Não importava a resposta, eu tinha que tentar aquilo. Tinha que entender o que exatamente era o meu poder, e por que aquele abismo parecia me atrair.
Desci do cavalo e fui até a beirada, ignorando totalmente os gritos de Nilo para que eu tivesse cuidado. Brogo não gritou, ela desceu de sua montaria, veio até o meu lado, e segurou a minha mão.
Como alguém que conhecia o desespero, ela parecia entender o que eu estava sentindo.
Então fizemos silêncio.
O silêncio tão profundo que nem mesmo os cavalos pareciam se mover. Era possível ouvir os meus batimentos cardíacos, e a respiração de Brogo. Eu ouvi o vento, e senti o abismo.
Como se eu fosse parte de tudo aquilo, eu senti. De uma ponta à outra, de uma margem à outra, da beirada até o fundo.

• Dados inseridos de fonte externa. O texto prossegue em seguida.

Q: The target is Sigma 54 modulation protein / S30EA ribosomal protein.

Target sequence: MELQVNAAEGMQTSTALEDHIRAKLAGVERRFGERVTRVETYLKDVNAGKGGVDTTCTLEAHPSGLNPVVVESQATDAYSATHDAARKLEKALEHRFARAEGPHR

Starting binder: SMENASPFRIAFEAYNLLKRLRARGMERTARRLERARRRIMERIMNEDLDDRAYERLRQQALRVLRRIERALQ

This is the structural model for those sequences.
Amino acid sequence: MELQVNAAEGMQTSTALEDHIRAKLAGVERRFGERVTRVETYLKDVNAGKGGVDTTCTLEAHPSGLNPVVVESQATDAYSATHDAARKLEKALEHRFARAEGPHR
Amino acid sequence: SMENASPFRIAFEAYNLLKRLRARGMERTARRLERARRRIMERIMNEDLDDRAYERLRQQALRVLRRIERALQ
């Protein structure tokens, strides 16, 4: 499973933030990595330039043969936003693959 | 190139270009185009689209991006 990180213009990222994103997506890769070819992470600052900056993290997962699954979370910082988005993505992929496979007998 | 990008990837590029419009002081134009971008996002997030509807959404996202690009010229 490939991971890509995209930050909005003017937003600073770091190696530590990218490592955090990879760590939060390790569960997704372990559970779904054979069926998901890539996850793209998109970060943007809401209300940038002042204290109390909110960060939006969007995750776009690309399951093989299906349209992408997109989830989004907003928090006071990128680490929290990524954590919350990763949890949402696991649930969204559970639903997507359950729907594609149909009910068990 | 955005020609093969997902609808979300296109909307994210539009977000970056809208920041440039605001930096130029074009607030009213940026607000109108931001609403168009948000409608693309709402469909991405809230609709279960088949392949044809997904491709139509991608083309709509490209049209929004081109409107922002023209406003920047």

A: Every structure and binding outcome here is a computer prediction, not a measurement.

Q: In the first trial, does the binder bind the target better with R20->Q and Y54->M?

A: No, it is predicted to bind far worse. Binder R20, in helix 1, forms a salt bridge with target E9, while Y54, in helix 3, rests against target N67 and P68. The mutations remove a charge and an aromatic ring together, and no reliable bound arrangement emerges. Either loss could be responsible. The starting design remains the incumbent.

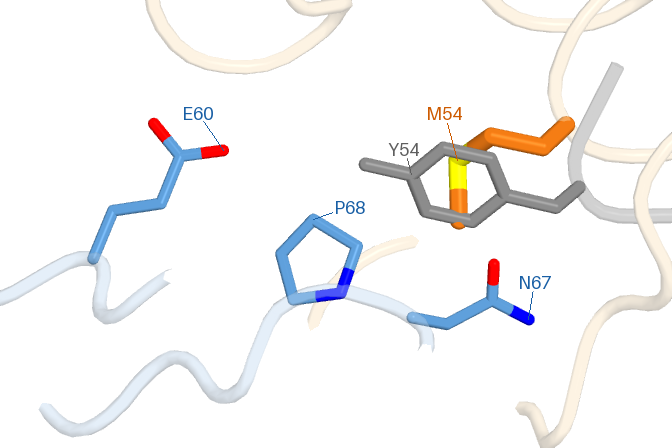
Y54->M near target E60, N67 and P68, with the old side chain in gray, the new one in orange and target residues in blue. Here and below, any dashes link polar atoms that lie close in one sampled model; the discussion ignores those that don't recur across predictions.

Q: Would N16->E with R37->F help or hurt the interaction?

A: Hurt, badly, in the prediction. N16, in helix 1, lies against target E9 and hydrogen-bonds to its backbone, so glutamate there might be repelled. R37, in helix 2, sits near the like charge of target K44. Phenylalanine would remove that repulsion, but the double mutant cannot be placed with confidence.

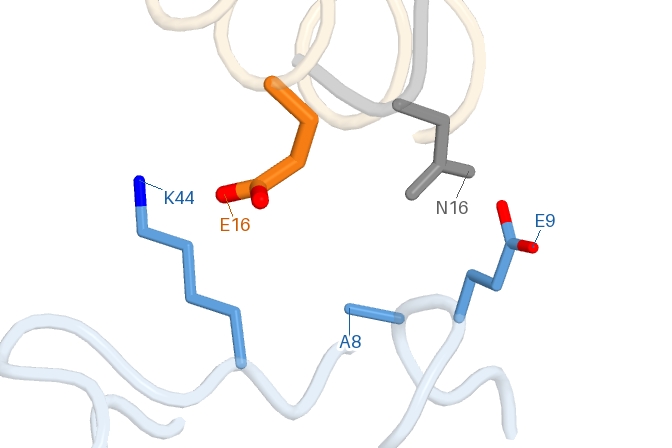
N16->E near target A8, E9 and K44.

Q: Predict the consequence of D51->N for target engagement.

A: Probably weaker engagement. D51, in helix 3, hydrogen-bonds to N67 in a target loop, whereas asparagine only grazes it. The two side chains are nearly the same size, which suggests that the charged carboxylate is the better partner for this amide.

O abismo estava vivo, e respirava.
Eu senti ele me chamar, mas resisti. Então senti como se a névoa dali me protegesse, ela mantinha o abismo inerte. Eu não entendi, mas senti que eu e a névoa tínhamos uma conexão.
Então tentei usá-la.
Ergui minha mão e, como se soubesse exatamente o que estava fazendo, ordenei que a névoa me obedecesse. Deixei um pouco da névoa do Rancor sair e tocar a névoa da Grande Falha.
Então houve uma reação.
A névoa do abismo começou a girar como um tornado, e depois se condensou em três pilares que subiram até ficar ao nível do solo na margem do abismo, bem à minha frente. Os pilares foram ligados por uma rampa perfeitamente plana, com proteções nas laterais. E lá estava, uma ponte feita inteiramente de Rancor e névoa.
Pisei na ponte, era bastante firme. Dei dois passos, e ela nem tremeu. Brogo veio junto, e deu um sorriso. Parecia que ela tinha aprovado a construção.
Nilo não parava de me encarar, assustado.
— Você fez mesmo uma ponte com a névoa da Grande Falha? — Ele perguntou.
—Acho que sim… — Respondi.
Então ele riu. Todos rimos.
Não sabíamos do que estávamos rindo, mas foi divertido. Mas não era o momento de perder tempo, Nilo lembrou, então montamos nos cavalos e atravessamos.
Chegando no outro lado, pegamos a direção em linha reta até Parva. Havíamos economizado umas três horas de viagem, e chegaríamos antes do fim do dia. E contando com os cavalos de qualidade, isso seria bem rápido.
E foi.
Não demorou muito, vimos os muros da cidade.
— Finalmente estamos em casa! — Eu disse.
Mas algo parecia difrente. A cidade estava quieta, não havia sinal da movimentação esperada de uma cidade construída para ser um mercado no centro do continente. E a fumaça… Não havia fumaça na última vez que cheguei a Parva.